If you want the manifolds to be non-equivalent, then a good collection of manifolds to look at are manifolds homotopy equivalent to higher dimensional lens spaces (quotients of $S^{2n-1}$ by a cyclic group $\mathbb{Z}_d$ acting linearly on $\mathbb{R}^{2n}$). In this setting, there are two fundamental sorts of invariants: Reidemeister torsion, and the multisignature (or Atiyah-Singer invariants). If you fix the simple homotopy type, that fixes the Reidemeister torsion, and the multisignature invariants can be varied more or less arbitrarily. This is detailed in Chapter 14E in Wall's book (which is not particularly easy reading).
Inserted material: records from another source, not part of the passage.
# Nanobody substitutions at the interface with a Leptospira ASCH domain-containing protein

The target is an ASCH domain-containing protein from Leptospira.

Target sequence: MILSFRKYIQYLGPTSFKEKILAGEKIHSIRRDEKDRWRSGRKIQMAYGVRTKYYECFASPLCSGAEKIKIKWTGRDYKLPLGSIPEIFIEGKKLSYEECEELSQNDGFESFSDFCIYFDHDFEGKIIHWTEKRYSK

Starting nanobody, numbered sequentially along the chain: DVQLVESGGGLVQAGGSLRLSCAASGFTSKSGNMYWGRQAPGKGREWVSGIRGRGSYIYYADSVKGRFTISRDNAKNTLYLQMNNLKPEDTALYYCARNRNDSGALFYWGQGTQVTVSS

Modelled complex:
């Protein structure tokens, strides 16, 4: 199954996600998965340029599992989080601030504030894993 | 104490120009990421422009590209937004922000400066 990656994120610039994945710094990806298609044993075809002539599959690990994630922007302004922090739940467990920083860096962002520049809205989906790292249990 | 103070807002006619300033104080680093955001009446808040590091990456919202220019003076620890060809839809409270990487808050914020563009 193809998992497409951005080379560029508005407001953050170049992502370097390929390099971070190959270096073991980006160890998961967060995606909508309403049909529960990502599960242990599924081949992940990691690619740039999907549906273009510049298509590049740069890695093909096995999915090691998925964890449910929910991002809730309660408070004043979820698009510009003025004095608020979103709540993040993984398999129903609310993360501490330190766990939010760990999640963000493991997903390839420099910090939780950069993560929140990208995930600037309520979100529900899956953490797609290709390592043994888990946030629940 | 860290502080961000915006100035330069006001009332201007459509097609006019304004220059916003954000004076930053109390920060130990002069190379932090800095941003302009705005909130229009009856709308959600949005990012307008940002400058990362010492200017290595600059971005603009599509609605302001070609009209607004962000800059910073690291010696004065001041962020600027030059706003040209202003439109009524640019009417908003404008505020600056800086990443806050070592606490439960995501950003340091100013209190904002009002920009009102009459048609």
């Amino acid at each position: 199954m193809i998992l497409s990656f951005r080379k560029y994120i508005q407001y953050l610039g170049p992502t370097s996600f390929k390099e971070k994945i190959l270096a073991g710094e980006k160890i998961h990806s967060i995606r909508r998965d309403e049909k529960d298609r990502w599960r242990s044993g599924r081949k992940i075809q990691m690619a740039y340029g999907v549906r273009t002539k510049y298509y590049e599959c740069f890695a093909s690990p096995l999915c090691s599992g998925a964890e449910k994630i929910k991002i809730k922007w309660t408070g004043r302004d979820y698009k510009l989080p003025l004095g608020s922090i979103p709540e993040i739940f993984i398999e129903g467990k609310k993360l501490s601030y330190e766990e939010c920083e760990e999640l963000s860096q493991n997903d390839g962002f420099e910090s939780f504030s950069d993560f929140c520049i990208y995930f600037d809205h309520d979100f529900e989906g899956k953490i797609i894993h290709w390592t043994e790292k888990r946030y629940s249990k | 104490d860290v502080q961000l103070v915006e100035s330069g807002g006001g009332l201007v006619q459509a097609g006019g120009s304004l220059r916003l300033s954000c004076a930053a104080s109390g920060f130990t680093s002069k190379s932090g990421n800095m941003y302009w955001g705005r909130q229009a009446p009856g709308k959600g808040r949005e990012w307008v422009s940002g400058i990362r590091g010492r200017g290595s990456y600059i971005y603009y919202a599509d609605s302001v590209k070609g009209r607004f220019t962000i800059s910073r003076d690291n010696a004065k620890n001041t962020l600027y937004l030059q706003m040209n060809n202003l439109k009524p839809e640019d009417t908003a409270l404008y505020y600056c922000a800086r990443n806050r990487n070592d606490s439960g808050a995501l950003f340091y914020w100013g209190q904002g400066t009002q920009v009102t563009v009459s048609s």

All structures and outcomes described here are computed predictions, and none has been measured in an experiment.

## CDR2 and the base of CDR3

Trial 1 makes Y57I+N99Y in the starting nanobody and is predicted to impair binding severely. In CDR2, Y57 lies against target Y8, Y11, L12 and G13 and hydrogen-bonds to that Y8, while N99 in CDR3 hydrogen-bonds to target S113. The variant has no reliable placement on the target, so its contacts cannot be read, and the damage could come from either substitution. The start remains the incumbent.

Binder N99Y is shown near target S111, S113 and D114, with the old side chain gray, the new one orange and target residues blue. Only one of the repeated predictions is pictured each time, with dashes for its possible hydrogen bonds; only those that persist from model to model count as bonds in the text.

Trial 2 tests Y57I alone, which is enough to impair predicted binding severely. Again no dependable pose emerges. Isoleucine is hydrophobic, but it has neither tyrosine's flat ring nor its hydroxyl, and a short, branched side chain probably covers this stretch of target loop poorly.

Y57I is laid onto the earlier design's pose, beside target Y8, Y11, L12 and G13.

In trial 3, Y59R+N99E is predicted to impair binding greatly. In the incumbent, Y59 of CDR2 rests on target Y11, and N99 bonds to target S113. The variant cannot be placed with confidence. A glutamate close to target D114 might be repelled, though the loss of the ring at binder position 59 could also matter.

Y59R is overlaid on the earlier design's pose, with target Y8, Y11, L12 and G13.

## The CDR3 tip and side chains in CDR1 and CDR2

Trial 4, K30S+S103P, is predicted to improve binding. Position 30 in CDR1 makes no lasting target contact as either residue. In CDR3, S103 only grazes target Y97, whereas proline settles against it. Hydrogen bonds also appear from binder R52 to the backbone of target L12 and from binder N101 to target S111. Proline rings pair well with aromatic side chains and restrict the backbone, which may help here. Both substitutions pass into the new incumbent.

The executive summary of what is going on here is that you are using the action of the Wall surgery group $L^s_{2n}(\mathbb{Z}[\mathbb{Z}_d])$ on the structure set of a lens space $S^{2n-1}/\mathbb{Z}_d$, and the multisignature invariants are really invariants from that surgery group. They have the nice property that they are invariants of the manifold itself (together with an identification of the fundamental group with $\mathbb{Z}_d$) and so don't depend very strongly on a choice of homotopy equivalence.